Although nanometer-scale kinetic and dynamic processes in liquids are a unifying feature of industrial chemistry, advanced materials and biology, our measurement capabilities to directly visualize and quantify these processes are usually limited to large objects and slow behavior. Recent technological advances in electron microscopy instrumentation, including ambient liquid sample holders and fast cameras that detect electrons directly, have overcome these limitations to provide a previously unobtainable feat - direct, high-frame rate and high-spatial-resolution video electron microscopy of fluids, soft materials and interfaces between different materials. This project involves the acquisition of these combined instrumental capabilities for incorporation with a state-of-the-art electron microscope at the University of California, Santa Barbara. Combined with advanced dynamic image analysis methods, these new capabilities provide a foundational tool for fundamental studies of kinetic and dynamic processes in liquids at the single-molecule and single-particle level and establish core expertise in dynamic liquid nanostructure visualization on the campus.

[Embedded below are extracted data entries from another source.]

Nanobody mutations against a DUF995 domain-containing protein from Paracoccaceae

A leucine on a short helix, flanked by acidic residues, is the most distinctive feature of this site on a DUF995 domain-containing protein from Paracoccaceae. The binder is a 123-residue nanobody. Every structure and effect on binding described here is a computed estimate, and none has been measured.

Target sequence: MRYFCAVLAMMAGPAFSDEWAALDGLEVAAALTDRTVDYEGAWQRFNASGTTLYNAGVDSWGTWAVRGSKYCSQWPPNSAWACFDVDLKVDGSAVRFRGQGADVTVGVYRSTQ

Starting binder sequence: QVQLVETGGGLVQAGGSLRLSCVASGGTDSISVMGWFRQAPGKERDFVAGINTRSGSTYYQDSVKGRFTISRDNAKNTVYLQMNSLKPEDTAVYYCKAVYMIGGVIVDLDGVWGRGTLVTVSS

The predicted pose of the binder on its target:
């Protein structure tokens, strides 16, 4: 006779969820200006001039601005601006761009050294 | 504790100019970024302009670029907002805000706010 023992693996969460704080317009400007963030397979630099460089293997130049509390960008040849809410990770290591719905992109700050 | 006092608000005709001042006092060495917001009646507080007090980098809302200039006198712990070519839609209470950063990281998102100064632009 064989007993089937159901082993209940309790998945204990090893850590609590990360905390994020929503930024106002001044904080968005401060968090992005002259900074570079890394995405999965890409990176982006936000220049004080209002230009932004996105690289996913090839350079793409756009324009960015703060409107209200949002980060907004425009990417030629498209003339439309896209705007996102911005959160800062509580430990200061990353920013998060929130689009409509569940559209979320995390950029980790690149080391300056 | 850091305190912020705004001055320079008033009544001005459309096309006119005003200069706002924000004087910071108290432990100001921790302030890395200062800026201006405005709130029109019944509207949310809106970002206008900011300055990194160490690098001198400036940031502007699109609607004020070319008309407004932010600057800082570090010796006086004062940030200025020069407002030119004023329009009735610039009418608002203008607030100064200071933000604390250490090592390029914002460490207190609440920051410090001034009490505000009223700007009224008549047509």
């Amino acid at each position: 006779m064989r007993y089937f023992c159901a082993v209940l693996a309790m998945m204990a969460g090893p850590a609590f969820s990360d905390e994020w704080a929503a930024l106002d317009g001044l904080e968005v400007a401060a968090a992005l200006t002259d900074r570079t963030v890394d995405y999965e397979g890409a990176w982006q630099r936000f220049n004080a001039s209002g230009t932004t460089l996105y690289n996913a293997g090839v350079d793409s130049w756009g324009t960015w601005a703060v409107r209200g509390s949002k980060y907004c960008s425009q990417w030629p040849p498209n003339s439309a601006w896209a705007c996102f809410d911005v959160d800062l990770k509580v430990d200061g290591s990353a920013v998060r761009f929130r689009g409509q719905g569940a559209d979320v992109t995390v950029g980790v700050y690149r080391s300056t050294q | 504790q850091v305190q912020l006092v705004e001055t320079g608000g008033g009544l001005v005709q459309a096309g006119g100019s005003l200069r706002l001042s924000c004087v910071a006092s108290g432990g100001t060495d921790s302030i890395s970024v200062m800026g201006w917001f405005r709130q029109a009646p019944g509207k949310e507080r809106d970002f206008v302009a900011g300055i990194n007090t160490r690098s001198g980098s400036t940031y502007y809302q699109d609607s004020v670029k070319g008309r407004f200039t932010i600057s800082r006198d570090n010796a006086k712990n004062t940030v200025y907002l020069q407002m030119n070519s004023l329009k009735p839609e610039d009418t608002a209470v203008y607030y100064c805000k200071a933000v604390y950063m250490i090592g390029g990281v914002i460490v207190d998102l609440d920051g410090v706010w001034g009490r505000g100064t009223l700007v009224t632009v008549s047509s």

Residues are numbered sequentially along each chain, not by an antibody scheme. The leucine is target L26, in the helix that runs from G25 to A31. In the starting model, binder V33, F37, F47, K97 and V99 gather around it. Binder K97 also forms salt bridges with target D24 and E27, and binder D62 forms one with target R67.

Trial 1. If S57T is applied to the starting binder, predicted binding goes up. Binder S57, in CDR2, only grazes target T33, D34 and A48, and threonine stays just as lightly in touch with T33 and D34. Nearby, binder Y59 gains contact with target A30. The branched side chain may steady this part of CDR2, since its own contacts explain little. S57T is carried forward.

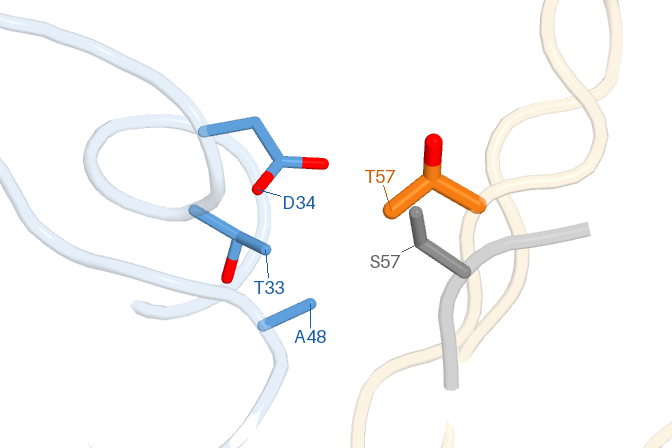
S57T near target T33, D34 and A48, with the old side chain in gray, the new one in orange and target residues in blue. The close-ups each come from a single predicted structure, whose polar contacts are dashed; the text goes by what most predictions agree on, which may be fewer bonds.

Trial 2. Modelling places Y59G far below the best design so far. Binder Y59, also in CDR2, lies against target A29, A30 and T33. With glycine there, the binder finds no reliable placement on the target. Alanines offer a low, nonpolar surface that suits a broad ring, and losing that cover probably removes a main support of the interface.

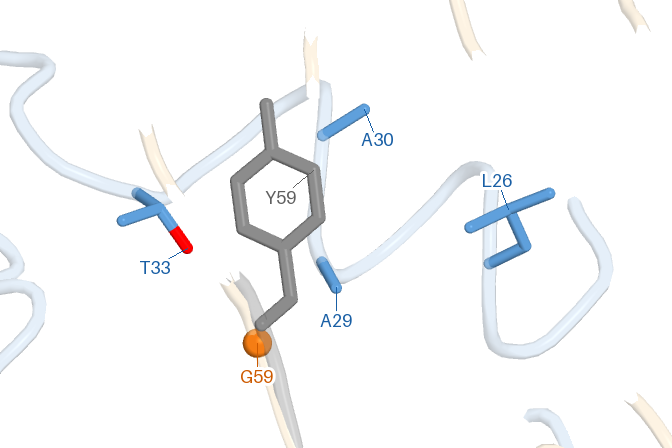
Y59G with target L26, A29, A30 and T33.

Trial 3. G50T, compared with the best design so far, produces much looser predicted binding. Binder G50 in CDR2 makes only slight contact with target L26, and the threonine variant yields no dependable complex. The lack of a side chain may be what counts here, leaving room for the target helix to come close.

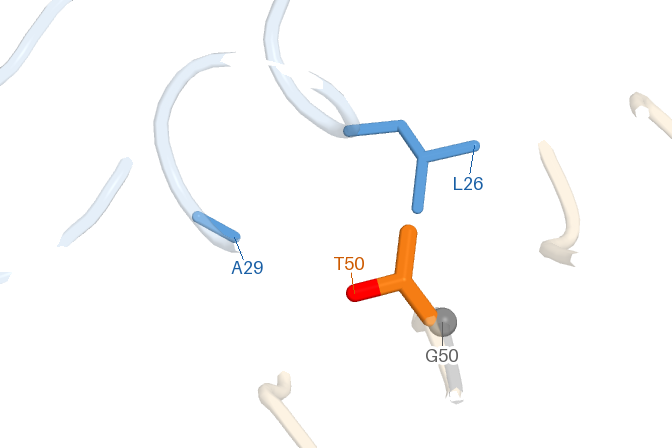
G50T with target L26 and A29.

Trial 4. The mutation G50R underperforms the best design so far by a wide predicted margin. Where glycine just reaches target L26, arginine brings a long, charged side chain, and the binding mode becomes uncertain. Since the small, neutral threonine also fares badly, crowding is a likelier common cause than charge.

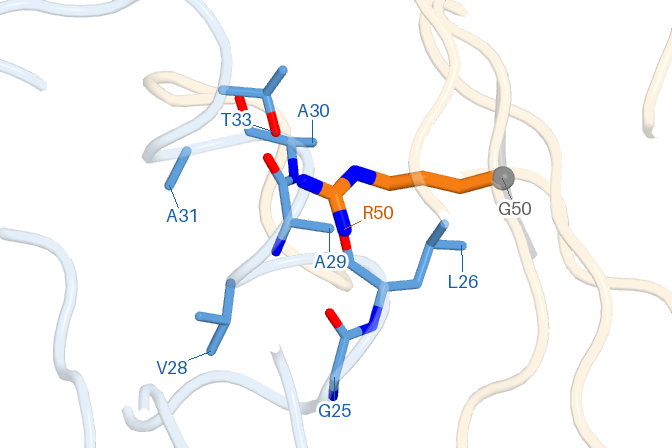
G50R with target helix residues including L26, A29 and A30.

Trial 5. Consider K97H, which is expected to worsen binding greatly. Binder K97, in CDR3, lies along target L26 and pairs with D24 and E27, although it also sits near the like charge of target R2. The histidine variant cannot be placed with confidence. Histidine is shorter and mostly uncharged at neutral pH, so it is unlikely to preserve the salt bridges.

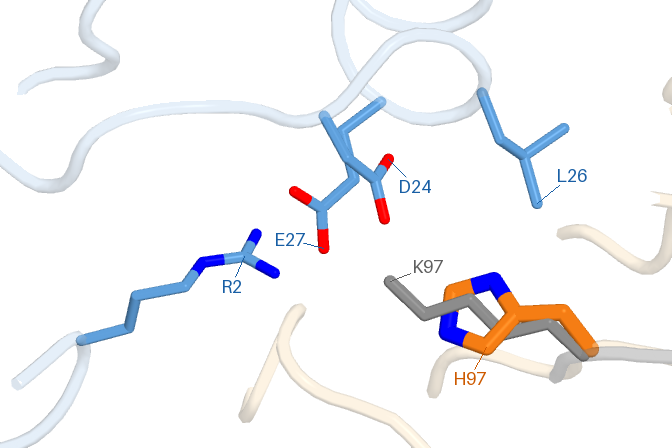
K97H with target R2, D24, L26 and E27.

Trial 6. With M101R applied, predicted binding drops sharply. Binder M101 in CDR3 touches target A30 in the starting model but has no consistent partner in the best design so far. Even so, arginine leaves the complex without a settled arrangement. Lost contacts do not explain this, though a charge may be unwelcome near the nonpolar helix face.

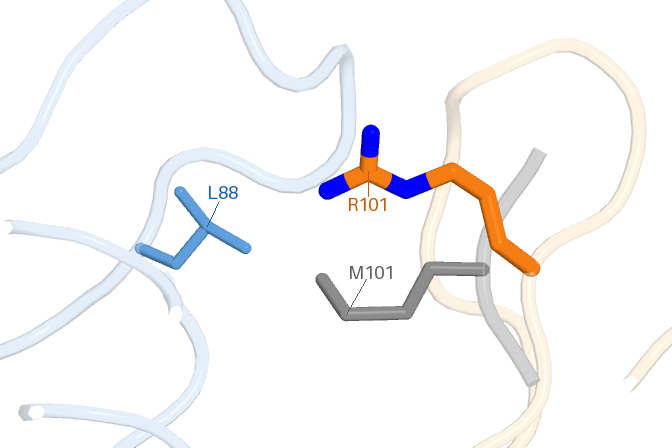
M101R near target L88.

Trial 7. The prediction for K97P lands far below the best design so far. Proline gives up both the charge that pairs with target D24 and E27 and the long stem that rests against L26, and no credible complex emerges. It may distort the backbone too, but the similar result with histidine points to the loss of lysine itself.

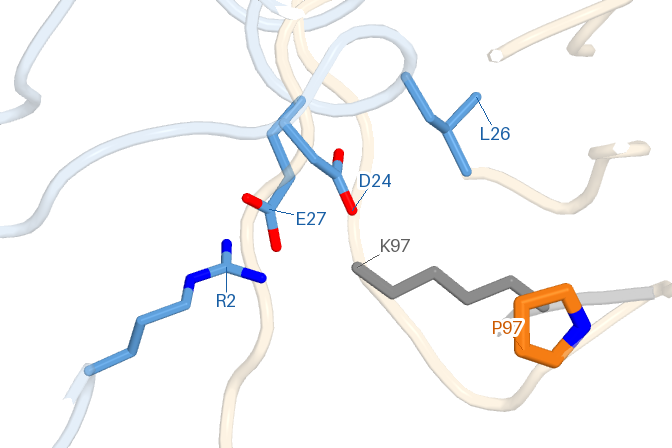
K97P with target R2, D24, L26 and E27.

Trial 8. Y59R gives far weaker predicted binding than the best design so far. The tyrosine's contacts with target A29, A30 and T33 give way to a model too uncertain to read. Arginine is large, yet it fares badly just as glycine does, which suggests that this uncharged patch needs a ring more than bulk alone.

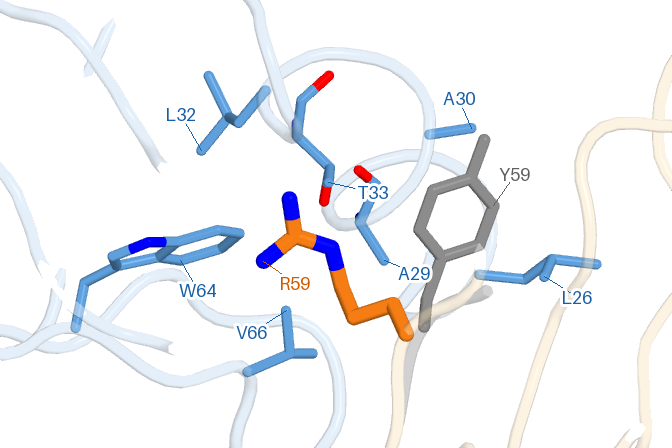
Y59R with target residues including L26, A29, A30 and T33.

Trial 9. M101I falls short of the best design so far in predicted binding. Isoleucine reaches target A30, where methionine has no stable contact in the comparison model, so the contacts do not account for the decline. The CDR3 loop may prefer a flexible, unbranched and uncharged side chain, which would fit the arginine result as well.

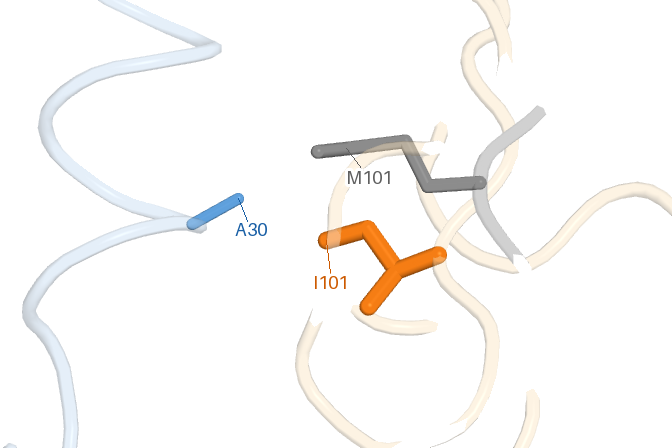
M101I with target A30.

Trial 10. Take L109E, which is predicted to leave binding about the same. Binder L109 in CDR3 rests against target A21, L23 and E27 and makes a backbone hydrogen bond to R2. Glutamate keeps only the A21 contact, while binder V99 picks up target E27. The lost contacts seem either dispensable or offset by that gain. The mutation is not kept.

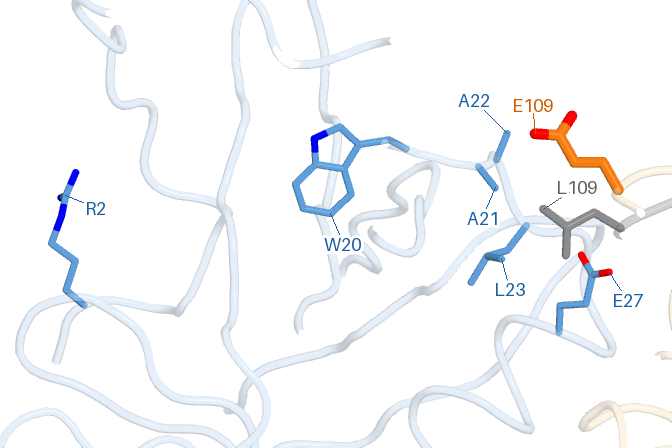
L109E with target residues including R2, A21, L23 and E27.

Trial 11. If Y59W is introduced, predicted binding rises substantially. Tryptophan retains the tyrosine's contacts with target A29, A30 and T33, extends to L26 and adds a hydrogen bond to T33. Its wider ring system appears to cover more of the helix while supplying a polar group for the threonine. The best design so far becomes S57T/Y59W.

The new capabilities also inspire a new generation of researchers to push the boundaries of liquid electron microscopy and the science it enables.
This Major Research Instrumentation grant allows acquisition of an in-situ liquid cell holder with on-chip temperature, flow and electrochemical control, together with a third-generation direct electron detector. Combined with a newly installed state-of-the-art electron microscope, ThermoFisher/FEI Talos F200X G2, this acquisition allows for direct visualization of liquids with high spatial (0.2 nm) and temporal (above 1 kHz) resolution under a range of ambient conditions and applied electrical fields through on-chip high-field circuitry on the liquid cell. The ability to modify the sample-cell interface in the liquid cell and use flow to rapidly exchange fluids help realize unprecedented experiments to directly observe a wide range of physicochemical processes in unconfined, nano-confined and interfacial fluids including phase transformations, molecular motions and interactions, as well as chemical and electrochemical reactions. The large data sets from these experiments benefit from a suite of newly developed video microscopy analysis tools to resolve and quantify the complex and often subtle features of kinetic and dynamic processes in nanoscale liquids. These powerful new tools are deployed to address some of the most impenetrable and vexing scientific challenges in materials science and structural biology, including (i) metastable and unstable phase separation during nanoconfinement and nanomaterial synthesis, (ii) single-molecule electrochemical characterization of catalytic materials, and (iii) fundamental mechanisms of aggregation and coacervation in disordered biomolecules.
This award reflects NSF's statutory mission and has been deemed worthy of support through evaluation using the Foundation's intellectual merit and broader impacts review criteria.